The Austrian leader has been sharply critical of the EU’s vaccine strategy and the bloc’s regulator, the European Medicines Agency (EMA).
“The EMA is too slow in its approval and there are bottlenecks in the supply by pharmaceutical companies,” the Austrian Chancellor said on Tuesday, given the rate of distribution of doses by the European Union.
Pfizer-BioNTech, AstraZeneca and Moderna: these are the laboratories of the three vaccines that have already been approved by the European Medicines Agency (EMA). However, more and more countries of the European Union choose to acquire the doses from Russia and China.
Austria is not the only member country to adopt this strategy. Denmark, the Czech Republic, Slovakia or Poland are going the same way and would join Hungary, which has already opted for Sputnik V and the Chinese Sinopharm vaccine. Slovakia, in fact, has already signed a contract for 2 million doses of Sputnik. Austria and Denmark, for their part, are committed to strengthening collaboration with Israel.
Brussels has opted for a centralized approach to vaccine procurement and distribution but its plan has been hindered by supply and distribution problems.

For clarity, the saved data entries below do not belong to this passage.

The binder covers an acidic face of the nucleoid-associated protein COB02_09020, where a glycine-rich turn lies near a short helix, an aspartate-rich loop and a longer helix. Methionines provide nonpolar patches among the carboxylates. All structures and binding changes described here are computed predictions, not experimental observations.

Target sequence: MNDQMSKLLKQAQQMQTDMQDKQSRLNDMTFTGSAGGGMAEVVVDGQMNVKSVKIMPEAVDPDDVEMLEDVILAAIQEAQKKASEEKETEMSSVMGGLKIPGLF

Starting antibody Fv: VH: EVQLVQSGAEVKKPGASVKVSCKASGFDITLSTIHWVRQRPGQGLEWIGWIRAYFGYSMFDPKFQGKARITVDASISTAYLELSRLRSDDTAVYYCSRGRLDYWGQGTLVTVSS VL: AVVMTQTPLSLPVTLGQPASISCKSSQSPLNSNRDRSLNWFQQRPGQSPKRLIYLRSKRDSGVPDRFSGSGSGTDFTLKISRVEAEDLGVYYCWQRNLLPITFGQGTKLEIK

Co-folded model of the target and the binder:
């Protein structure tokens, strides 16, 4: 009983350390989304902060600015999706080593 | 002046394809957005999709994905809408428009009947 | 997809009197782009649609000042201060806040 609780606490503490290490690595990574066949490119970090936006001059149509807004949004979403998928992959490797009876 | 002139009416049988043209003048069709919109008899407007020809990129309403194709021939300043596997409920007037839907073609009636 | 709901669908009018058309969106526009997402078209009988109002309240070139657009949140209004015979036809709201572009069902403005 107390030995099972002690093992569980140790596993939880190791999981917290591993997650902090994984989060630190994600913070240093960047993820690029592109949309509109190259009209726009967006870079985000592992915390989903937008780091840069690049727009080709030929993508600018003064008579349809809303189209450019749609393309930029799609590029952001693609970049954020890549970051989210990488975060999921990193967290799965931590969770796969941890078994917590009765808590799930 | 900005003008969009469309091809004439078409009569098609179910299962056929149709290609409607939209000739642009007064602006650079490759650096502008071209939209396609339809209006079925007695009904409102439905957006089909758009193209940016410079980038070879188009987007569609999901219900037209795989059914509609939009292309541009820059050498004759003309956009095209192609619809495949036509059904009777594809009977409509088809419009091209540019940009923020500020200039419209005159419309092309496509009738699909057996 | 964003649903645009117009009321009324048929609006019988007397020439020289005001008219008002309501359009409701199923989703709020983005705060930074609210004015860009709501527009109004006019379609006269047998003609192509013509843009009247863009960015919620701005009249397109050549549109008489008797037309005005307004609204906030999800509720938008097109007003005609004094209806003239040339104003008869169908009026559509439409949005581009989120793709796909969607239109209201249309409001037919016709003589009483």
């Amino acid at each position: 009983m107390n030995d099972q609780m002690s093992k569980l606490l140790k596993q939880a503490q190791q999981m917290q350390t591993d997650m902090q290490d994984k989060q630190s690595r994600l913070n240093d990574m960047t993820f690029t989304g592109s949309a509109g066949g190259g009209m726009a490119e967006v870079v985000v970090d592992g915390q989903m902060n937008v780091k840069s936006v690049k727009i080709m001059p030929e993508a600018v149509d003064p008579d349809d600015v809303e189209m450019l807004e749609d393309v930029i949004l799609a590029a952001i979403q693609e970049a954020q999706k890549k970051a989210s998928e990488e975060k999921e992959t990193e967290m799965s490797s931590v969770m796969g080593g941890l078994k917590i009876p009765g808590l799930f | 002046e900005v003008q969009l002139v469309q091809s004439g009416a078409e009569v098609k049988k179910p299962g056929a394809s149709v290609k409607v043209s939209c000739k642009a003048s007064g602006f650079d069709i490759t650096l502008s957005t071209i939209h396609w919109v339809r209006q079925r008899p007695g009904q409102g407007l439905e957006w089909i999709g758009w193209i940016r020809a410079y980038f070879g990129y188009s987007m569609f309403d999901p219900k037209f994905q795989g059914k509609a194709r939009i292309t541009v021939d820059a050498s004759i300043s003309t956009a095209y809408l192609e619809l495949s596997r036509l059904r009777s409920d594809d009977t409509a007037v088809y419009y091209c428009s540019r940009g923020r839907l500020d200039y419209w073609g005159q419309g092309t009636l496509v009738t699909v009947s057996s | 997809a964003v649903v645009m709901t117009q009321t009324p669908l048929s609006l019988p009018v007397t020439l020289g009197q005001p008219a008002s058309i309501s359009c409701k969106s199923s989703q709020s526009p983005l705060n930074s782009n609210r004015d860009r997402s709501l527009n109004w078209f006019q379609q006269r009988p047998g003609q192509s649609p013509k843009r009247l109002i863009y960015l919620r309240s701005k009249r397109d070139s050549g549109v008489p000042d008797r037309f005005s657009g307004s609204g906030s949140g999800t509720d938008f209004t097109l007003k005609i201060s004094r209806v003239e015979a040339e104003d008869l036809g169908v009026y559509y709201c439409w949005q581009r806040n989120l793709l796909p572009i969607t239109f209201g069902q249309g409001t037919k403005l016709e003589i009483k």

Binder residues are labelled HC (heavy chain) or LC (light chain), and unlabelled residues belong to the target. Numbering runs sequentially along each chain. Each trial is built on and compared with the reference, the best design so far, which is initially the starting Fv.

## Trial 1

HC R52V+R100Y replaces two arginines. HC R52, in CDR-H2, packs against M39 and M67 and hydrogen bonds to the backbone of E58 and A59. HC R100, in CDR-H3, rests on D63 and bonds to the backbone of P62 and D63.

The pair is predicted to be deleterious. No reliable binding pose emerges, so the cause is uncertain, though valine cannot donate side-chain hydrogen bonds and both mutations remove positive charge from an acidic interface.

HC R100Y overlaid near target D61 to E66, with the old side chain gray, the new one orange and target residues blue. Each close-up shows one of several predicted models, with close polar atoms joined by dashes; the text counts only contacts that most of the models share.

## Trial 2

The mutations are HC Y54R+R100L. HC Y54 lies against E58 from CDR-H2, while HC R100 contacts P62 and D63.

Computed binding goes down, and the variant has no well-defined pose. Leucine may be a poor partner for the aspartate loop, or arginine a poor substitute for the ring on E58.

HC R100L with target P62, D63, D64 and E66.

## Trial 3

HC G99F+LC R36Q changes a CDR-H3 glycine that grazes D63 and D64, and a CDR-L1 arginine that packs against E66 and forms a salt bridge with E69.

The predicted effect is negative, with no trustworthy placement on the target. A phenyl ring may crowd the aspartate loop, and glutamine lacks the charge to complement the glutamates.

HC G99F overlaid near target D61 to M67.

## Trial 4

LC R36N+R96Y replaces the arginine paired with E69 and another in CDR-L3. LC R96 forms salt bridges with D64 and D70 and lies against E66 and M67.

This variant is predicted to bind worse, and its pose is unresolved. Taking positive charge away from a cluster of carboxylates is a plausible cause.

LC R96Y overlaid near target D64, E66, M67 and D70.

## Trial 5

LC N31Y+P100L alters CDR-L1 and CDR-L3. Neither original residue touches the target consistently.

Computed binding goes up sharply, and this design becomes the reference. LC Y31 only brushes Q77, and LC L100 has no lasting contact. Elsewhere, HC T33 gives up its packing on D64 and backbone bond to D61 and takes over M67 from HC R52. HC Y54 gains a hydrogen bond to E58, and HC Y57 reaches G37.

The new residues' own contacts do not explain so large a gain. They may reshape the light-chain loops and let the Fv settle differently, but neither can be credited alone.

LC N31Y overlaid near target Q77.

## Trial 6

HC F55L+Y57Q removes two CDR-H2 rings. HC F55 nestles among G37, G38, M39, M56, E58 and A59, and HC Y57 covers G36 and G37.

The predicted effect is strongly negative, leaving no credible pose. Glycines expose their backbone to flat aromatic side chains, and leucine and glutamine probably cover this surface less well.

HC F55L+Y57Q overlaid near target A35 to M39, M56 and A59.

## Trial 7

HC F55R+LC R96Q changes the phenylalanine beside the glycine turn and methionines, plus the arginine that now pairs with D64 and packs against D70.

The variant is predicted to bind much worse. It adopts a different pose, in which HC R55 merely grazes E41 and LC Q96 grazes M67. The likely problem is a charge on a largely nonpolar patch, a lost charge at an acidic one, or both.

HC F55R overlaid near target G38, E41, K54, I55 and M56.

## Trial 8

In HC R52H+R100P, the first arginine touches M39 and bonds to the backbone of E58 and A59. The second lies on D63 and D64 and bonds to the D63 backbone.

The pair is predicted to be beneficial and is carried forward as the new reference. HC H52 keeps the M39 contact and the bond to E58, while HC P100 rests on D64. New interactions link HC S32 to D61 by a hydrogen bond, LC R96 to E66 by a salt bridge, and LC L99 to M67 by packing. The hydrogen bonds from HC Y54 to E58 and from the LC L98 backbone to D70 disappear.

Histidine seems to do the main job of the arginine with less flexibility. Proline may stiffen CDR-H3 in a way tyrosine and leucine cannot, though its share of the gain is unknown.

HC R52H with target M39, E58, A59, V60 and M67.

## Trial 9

Only 5.5% of the EU’s population of 447 million has received a first vaccine dose, according to data from the World Health Organization (WHO).
The EMA has authorized three vaccines – Pfizer / BioNTech, Oxford / AstraZeneca and Moderna – but EU countries can individually give emergency authorization to other shots.
“The European Medicines Agency is too slow in terms of authorization of pharmaceutical companies,” Kurz said according to ORF. “That is why we have to prepare for further mutations and should no longer be dependent on the EU when it comes to vaccine production of the second generation.”
Frederiksen, the Danish Prime Minister, made similar comments Monday. “The European vaccine effort can no longer stand alone,” she said, adding that this was why Denmark and Austria were cooperating to obtain more doses.
Other EU nations have turned to Russia and China to plug the gaps in vaccine supply through unilateral procurements. On Monday, Slovakia granted emergency authorization for Moscow’s Sputnik V vaccine, following a delay in supply of the Pfizer and AstraZeneca shots.
The EMA has not yet given the green light to the Sputnik V vaccine. “The [Slovakia] approval is based on the results of the clinical trials of Sputnik V in Russia and a comprehensive assessment of the vaccine by experts in Slovakia,” the Russian Direct Investment Fund, which backed Sputnik V’s production, said Monday.
“We have received numerous requests from EU states to provide Sputnik V directly to them based on the reviews of their national agencies,” Kirill Dmitriev, RDIF CEO said in a statement.
Slovakia is the second EU country to independently grant Sputnik V authorization after Hungary, which began rolling out the vaccine in February. Hungary is also the first EU country to have rolled out China’s Sinopharm vaccine, which has not been approved by the EMA.
Czech Republic President Miloš Zeman said on Sunday that his country de él may roll out Sputnik V if it is authorized by the domestic regulator. “I wrote to President Putin requesting the delivery of Sputnik-V. If I am properly informed, this request will be granted, but of course we will need the [medical regulator] certification,” he said.
“If various people warn us against having a Russian or Chinese vaccine, then it is good to tell them that the vaccine has no ideology,” he added.
EU leaders are now focused on getting the bloc’s inoculation campaign back on track. “Our top priority now is speeding up the production and delivery of vaccines and vaccinations across the European Union,” European Council President Charles Michel said last week.
“It’s why we support the Commission’s efforts to work with industry to identify bottlenecks guarantee supply chains and scale up production. And we want more predictability and transparency to ensure that pharmaceutical companies comply with the commitments,” he added.
The bloc now faces a race to fix the vaccine rollout while retaining the faith of jittery member states looking elsewhere for solutions.